二長老沉吟一聲,瞬間就明白了其中的關鍵。苦口婆心勸道:“姑娘,這十三峰你還是不要留了,傷心之地,傷心之地啊……”


    元清悲泣,“兩位長老,當初師兄確實是違了觀中規矩,卻也因此心神不寧,多次找我商談過將來要當如何。”


    秦若聽了兩句,已是看出山妖今日無性命之憂。兩位長老顯然都沒有濃厚的殺意。帝清觀的內幕,便是讓她聽,她也沒心思去聽。悄悄退了兩步,帶著天佑原路下了山。

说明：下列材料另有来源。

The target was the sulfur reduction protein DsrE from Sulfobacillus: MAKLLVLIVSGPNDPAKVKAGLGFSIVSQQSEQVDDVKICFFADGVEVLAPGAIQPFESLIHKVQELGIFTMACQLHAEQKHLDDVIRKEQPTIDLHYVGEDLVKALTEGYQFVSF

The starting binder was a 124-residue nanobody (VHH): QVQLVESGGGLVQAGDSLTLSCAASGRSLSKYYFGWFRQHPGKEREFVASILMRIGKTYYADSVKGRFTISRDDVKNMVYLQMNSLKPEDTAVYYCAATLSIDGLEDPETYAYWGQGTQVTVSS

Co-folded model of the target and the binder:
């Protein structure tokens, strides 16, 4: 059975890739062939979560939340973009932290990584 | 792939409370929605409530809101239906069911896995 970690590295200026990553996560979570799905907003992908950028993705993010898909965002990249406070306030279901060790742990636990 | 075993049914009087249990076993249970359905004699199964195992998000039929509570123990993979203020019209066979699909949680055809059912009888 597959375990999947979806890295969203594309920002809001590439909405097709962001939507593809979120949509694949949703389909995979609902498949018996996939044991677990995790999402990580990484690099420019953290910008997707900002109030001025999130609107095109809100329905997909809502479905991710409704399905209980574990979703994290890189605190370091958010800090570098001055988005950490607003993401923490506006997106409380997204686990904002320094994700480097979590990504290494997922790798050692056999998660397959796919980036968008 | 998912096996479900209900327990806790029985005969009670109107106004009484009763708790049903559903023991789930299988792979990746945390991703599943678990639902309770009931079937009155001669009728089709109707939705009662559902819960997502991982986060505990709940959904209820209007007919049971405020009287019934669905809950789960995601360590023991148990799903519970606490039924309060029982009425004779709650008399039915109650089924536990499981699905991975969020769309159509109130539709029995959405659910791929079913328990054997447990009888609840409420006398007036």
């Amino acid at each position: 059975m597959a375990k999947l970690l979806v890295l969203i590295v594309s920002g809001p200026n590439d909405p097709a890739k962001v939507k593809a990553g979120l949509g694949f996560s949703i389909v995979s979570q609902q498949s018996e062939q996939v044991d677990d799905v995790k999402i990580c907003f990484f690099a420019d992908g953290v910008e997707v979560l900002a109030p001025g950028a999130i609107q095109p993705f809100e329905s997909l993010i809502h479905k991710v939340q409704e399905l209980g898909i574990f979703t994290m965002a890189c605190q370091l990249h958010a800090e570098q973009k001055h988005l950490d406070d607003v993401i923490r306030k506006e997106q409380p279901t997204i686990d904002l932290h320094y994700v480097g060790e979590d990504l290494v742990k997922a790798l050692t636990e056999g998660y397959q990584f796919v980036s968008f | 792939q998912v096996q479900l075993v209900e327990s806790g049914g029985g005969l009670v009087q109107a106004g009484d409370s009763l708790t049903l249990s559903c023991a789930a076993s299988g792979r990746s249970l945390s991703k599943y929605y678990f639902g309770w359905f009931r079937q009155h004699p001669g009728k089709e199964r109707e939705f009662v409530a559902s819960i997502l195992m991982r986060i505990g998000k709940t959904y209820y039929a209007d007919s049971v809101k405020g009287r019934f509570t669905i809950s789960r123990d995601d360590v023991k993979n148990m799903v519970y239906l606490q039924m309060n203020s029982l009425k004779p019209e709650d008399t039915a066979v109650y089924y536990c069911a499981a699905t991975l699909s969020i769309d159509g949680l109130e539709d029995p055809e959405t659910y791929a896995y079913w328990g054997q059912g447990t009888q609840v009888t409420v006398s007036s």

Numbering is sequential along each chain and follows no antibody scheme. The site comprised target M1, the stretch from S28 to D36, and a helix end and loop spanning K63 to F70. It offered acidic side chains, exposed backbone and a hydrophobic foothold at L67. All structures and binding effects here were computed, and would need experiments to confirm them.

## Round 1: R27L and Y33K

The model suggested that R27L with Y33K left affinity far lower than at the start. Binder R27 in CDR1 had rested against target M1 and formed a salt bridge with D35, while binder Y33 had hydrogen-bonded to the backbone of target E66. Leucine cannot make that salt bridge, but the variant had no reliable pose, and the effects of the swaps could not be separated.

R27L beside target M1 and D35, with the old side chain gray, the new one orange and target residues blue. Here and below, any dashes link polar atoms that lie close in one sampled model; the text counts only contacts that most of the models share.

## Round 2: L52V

    那些十三峰上被封鎖的棧道路線,果然全都敞開。


    回到他們的小屋中,天佑還在咕咕噥噥:“這帝清觀看起來也不是個不講情麵的地方啊。”莫說他在那收徒大典上胡亂上演的一出求愛戲碼,單看山妖的境遇,帝清觀的這些個長老也沒要置人於死地,當初為什麽就要萬妖山群妖性命陪葬?萬妖山尚在下清,就算是想惹這些人,也不可能惹得到。


    秦若低頭沉思。


    屋中隻有張有,咬碎了牙,狠狠道:“胡燼,明清。這些個混蛋。”


    一個好好的半年測試,無疾而終。


    兩日過後,三長老帶著元清,親自下到山間,問責明清。


    眾人麵麵相覷,根本不知道是什麽理由。


    雷霆之下,元清成了這外門的掌教,明清卻連去向他們都不知道。


    胡燼愣在當場,隻覺這半年中送出去的那些流水似的禮物都喂了狗。心有不甘。


    秦若和天佑,還有張有,卻是因為這一次意外的更換掌教,重新對帝清觀有了認識。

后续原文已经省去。